EXERCISE INSTRUCTIONS: Look through the material below and copy exactly the lines from the line with "L50F put an" to the line with "## L50F and Y57R", those two lines included.

------------------------------------

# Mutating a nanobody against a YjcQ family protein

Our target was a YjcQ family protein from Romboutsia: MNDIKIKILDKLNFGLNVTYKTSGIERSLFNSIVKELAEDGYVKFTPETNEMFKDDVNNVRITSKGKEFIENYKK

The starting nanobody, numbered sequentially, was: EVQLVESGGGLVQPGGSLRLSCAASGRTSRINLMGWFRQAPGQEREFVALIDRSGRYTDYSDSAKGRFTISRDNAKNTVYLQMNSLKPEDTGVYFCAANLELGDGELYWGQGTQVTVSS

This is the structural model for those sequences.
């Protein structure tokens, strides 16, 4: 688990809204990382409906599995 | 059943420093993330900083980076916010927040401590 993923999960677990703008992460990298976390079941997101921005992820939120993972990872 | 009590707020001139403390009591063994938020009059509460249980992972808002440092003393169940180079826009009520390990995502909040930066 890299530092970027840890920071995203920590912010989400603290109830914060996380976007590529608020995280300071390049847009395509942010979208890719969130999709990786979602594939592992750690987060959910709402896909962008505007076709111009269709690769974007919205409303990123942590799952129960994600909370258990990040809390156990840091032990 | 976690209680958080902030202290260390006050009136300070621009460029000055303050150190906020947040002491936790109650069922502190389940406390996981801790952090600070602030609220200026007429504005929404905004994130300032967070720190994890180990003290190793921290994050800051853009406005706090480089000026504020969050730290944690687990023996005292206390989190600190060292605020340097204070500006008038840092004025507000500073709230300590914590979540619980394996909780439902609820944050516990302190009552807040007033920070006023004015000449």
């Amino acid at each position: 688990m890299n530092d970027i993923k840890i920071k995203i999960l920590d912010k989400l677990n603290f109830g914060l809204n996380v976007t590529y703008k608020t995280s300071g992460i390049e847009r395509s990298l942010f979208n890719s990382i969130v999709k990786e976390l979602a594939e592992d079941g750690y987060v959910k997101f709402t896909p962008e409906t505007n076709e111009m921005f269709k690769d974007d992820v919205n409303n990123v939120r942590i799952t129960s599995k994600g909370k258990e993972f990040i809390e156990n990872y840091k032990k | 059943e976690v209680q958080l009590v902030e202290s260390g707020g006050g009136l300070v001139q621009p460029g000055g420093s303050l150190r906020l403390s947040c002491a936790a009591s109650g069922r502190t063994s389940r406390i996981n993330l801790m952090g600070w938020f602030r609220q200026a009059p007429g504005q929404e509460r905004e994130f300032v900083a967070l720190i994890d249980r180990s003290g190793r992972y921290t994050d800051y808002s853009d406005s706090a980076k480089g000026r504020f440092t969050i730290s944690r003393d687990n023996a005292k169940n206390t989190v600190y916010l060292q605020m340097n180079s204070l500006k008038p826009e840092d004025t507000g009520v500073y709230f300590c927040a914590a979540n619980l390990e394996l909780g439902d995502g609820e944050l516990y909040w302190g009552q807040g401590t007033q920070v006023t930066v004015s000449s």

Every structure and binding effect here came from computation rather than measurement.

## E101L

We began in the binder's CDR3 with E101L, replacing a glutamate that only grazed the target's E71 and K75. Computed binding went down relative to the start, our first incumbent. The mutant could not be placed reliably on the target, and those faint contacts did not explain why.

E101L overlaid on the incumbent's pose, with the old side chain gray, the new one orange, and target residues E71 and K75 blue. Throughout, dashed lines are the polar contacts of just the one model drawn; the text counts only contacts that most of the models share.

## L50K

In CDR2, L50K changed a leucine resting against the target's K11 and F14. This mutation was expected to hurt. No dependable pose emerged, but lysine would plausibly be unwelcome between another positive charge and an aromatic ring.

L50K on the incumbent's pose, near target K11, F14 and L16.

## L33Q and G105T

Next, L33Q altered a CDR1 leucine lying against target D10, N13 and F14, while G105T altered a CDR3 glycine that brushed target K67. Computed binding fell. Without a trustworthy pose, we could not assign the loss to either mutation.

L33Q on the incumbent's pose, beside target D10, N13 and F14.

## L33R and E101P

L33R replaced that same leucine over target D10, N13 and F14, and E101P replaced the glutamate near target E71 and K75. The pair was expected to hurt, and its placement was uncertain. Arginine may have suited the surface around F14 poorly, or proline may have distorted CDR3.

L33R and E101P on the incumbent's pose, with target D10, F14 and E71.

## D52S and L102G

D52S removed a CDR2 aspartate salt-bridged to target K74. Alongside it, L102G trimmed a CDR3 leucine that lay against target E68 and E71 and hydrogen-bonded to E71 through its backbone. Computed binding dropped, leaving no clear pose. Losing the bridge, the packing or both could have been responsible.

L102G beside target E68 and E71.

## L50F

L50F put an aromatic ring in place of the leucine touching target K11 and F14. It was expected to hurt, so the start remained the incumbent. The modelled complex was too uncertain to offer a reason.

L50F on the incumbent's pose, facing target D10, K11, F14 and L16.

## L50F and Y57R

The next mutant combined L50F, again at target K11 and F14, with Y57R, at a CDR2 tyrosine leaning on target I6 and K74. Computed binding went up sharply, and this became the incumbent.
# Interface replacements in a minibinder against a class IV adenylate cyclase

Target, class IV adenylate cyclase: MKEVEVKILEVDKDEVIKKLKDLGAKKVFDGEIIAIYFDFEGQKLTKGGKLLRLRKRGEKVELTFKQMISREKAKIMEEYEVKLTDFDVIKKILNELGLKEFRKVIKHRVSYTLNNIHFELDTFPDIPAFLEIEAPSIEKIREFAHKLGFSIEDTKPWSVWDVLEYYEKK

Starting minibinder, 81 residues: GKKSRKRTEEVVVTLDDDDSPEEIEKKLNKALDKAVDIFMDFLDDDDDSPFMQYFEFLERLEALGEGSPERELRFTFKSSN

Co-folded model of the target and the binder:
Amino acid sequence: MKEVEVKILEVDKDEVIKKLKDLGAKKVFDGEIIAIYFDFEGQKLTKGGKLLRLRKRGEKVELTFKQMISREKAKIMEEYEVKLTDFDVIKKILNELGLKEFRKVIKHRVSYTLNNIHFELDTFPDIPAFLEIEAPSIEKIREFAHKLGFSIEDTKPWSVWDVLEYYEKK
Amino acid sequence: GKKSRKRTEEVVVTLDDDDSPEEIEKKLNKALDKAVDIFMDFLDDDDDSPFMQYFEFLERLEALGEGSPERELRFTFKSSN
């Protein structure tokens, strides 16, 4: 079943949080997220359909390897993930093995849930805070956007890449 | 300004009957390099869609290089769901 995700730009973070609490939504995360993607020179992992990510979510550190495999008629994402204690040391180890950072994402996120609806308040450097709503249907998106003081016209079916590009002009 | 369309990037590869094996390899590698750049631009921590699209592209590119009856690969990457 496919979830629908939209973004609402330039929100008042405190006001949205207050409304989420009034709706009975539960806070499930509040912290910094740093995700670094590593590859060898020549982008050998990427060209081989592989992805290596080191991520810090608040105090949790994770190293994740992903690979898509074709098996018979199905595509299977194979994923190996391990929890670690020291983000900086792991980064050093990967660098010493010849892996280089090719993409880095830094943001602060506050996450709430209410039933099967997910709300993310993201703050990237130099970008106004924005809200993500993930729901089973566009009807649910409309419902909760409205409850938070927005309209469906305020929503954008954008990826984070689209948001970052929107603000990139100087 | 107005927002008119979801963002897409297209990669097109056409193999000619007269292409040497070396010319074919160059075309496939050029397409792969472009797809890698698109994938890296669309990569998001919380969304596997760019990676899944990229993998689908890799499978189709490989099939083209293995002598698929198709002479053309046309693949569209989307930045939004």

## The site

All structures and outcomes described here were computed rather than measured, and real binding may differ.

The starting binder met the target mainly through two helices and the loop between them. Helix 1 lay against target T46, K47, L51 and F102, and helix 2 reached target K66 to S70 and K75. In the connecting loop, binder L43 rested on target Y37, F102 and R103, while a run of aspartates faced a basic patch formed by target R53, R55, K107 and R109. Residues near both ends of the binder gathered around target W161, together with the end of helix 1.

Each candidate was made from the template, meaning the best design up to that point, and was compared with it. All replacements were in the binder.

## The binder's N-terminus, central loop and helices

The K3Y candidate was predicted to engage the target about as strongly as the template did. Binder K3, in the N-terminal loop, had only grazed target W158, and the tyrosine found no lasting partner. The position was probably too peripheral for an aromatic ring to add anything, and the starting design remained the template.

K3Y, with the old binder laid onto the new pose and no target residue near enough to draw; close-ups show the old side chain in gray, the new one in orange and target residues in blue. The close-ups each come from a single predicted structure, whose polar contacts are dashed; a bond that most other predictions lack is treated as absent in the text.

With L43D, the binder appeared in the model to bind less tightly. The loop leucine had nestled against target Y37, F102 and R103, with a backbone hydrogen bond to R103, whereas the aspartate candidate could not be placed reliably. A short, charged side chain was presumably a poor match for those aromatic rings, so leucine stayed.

------------------------------------

SOLUTION FOR THIS TASK:
L50F put an aromatic ring in place of the leucine touching target K11 and F14. It was expected to hurt, so the start remained the incumbent. The modelled complex was too uncertain to offer a reason.

L50F on the incumbent's pose, facing target D10, K11, F14 and L16.

## L50F and Y57R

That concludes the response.